(Recorded data)
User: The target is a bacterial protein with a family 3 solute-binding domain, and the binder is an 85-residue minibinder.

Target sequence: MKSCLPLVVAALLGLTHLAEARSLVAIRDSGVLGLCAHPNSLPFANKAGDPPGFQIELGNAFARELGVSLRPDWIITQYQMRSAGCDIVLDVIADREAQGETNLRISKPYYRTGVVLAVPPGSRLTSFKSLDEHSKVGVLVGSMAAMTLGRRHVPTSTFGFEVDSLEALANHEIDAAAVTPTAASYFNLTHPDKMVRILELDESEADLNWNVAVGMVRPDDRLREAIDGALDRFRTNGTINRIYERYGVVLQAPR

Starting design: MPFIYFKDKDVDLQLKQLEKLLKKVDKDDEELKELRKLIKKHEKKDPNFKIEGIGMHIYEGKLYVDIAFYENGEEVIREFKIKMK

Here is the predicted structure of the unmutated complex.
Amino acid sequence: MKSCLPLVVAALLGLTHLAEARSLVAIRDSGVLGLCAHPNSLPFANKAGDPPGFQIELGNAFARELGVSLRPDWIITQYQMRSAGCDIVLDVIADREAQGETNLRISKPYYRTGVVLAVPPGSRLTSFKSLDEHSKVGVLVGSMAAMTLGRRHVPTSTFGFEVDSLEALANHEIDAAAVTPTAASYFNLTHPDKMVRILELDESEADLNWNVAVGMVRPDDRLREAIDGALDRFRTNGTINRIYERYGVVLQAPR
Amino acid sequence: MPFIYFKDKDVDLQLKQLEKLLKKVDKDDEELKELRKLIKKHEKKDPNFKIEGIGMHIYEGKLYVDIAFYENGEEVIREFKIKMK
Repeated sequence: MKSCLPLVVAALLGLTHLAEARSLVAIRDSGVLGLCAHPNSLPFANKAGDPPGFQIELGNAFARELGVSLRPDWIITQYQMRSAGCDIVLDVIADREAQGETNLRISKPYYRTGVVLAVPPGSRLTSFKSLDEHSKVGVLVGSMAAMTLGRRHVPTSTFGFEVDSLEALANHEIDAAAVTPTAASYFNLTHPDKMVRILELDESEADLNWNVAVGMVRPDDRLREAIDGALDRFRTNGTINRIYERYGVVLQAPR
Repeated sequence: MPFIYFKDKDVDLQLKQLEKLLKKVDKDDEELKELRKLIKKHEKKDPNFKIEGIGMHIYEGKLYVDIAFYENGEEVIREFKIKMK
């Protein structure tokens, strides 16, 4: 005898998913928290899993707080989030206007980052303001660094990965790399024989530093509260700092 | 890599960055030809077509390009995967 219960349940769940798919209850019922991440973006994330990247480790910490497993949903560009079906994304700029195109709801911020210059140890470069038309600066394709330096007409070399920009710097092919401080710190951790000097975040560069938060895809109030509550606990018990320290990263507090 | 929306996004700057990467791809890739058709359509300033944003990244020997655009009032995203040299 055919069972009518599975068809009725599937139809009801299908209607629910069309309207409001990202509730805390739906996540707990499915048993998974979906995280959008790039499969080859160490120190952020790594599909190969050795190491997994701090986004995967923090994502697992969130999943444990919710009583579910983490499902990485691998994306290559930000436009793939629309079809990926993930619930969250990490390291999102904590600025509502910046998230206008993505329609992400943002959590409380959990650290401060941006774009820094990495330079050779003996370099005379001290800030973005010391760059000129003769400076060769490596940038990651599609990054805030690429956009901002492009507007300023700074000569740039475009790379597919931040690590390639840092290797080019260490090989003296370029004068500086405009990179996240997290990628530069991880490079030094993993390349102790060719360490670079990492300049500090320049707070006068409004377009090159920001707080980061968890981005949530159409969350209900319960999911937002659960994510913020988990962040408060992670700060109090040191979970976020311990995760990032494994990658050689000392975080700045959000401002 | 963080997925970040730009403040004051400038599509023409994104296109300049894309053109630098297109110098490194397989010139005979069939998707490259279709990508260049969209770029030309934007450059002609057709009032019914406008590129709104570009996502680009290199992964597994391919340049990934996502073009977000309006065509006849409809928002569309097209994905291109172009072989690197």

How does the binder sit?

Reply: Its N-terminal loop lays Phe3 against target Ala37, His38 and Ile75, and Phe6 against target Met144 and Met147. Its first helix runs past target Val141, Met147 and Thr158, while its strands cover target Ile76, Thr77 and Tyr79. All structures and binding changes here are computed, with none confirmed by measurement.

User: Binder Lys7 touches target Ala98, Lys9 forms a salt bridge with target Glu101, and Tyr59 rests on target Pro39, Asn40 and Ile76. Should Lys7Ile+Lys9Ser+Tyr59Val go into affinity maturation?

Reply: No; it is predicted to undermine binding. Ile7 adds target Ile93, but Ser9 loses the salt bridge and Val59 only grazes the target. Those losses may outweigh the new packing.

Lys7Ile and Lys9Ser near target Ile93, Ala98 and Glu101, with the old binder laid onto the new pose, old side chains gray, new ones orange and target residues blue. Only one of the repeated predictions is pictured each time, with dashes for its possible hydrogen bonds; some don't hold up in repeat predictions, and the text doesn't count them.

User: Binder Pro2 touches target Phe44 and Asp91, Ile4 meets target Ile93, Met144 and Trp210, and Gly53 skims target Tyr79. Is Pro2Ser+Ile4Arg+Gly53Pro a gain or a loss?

- [Problem to solve]: The expected response is the full set of records, reproduced exactly.

- [Answer to the problem]:
User: The target is a bacterial protein with a family 3 solute-binding domain, and the binder is an 85-residue minibinder.

Target sequence: MKSCLPLVVAALLGLTHLAEARSLVAIRDSGVLGLCAHPNSLPFANKAGDPPGFQIELGNAFARELGVSLRPDWIITQYQMRSAGCDIVLDVIADREAQGETNLRISKPYYRTGVVLAVPPGSRLTSFKSLDEHSKVGVLVGSMAAMTLGRRHVPTSTFGFEVDSLEALANHEIDAAAVTPTAASYFNLTHPDKMVRILELDESEADLNWNVAVGMVRPDDRLREAIDGALDRFRTNGTINRIYERYGVVLQAPR

Starting design: MPFIYFKDKDVDLQLKQLEKLLKKVDKDDEELKELRKLIKKHEKKDPNFKIEGIGMHIYEGKLYVDIAFYENGEEVIREFKIKMK

Here is the predicted structure of the unmutated complex.
Amino acid sequence: MKSCLPLVVAALLGLTHLAEARSLVAIRDSGVLGLCAHPNSLPFANKAGDPPGFQIELGNAFARELGVSLRPDWIITQYQMRSAGCDIVLDVIADREAQGETNLRISKPYYRTGVVLAVPPGSRLTSFKSLDEHSKVGVLVGSMAAMTLGRRHVPTSTFGFEVDSLEALANHEIDAAAVTPTAASYFNLTHPDKMVRILELDESEADLNWNVAVGMVRPDDRLREAIDGALDRFRTNGTINRIYERYGVVLQAPR
Amino acid sequence: MPFIYFKDKDVDLQLKQLEKLLKKVDKDDEELKELRKLIKKHEKKDPNFKIEGIGMHIYEGKLYVDIAFYENGEEVIREFKIKMK
Repeated sequence: MKSCLPLVVAALLGLTHLAEARSLVAIRDSGVLGLCAHPNSLPFANKAGDPPGFQIELGNAFARELGVSLRPDWIITQYQMRSAGCDIVLDVIADREAQGETNLRISKPYYRTGVVLAVPPGSRLTSFKSLDEHSKVGVLVGSMAAMTLGRRHVPTSTFGFEVDSLEALANHEIDAAAVTPTAASYFNLTHPDKMVRILELDESEADLNWNVAVGMVRPDDRLREAIDGALDRFRTNGTINRIYERYGVVLQAPR
Repeated sequence: MPFIYFKDKDVDLQLKQLEKLLKKVDKDDEELKELRKLIKKHEKKDPNFKIEGIGMHIYEGKLYVDIAFYENGEEVIREFKIKMK
């Protein structure tokens, strides 16, 4: 005898998913928290899993707080989030206007980052303001660094990965790399024989530093509260700092 | 890599960055030809077509390009995967 219960349940769940798919209850019922991440973006994330990247480790910490497993949903560009079906994304700029195109709801911020210059140890470069038309600066394709330096007409070399920009710097092919401080710190951790000097975040560069938060895809109030509550606990018990320290990263507090 | 929306996004700057990467791809890739058709359509300033944003990244020997655009009032995203040299 055919069972009518599975068809009725599937139809009801299908209607629910069309309207409001990202509730805390739906996540707990499915048993998974979906995280959008790039499969080859160490120190952020790594599909190969050795190491997994701090986004995967923090994502697992969130999943444990919710009583579910983490499902990485691998994306290559930000436009793939629309079809990926993930619930969250990490390291999102904590600025509502910046998230206008993505329609992400943002959590409380959990650290401060941006774009820094990495330079050779003996370099005379001290800030973005010391760059000129003769400076060769490596940038990651599609990054805030690429956009901002492009507007300023700074000569740039475009790379597919931040690590390639840092290797080019260490090989003296370029004068500086405009990179996240997290990628530069991880490079030094993993390349102790060719360490670079990492300049500090320049707070006068409004377009090159920001707080980061968890981005949530159409969350209900319960999911937002659960994510913020988990962040408060992670700060109090040191979970976020311990995760990032494994990658050689000392975080700045959000401002 | 963080997925970040730009403040004051400038599509023409994104296109300049894309053109630098297109110098490194397989010139005979069939998707490259279709990508260049969209770029030309934007450059002609057709009032019914406008590129709104570009996502680009290199992964597994391919340049990934996502073009977000309006065509006849409809928002569309097209994905291109172009072989690197």

How does the binder sit?

Reply: Its N-terminal loop lays Phe3 against target Ala37, His38 and Ile75, and Phe6 against target Met144 and Met147. Its first helix runs past target Val141, Met147 and Thr158, while its strands cover target Ile76, Thr77 and Tyr79. All structures and binding changes here are computed, with none confirmed by measurement.

User: Binder Lys7 touches target Ala98, Lys9 forms a salt bridge with target Glu101, and Tyr59 rests on target Pro39, Asn40 and Ile76. Should Lys7Ile+Lys9Ser+Tyr59Val go into affinity maturation?

Reply: No; it is predicted to undermine binding. Ile7 adds target Ile93, but Ser9 loses the salt bridge and Val59 only grazes the target. Those losses may outweigh the new packing.

Lys7Ile and Lys9Ser near target Ile93, Ala98 and Glu101, with the old binder laid onto the new pose, old side chains gray, new ones orange and target residues blue. Only one of the repeated predictions is pictured each time, with dashes for its possible hydrogen bonds; some don't hold up in repeat predictions, and the text doesn't count them.

User: Binder Pro2 touches target Phe44 and Asp91, Ile4 meets target Ile93, Met144 and Trp210, and Gly53 skims target Tyr79. Is Pro2Ser+Ile4Arg+Gly53Pro a gain or a loss?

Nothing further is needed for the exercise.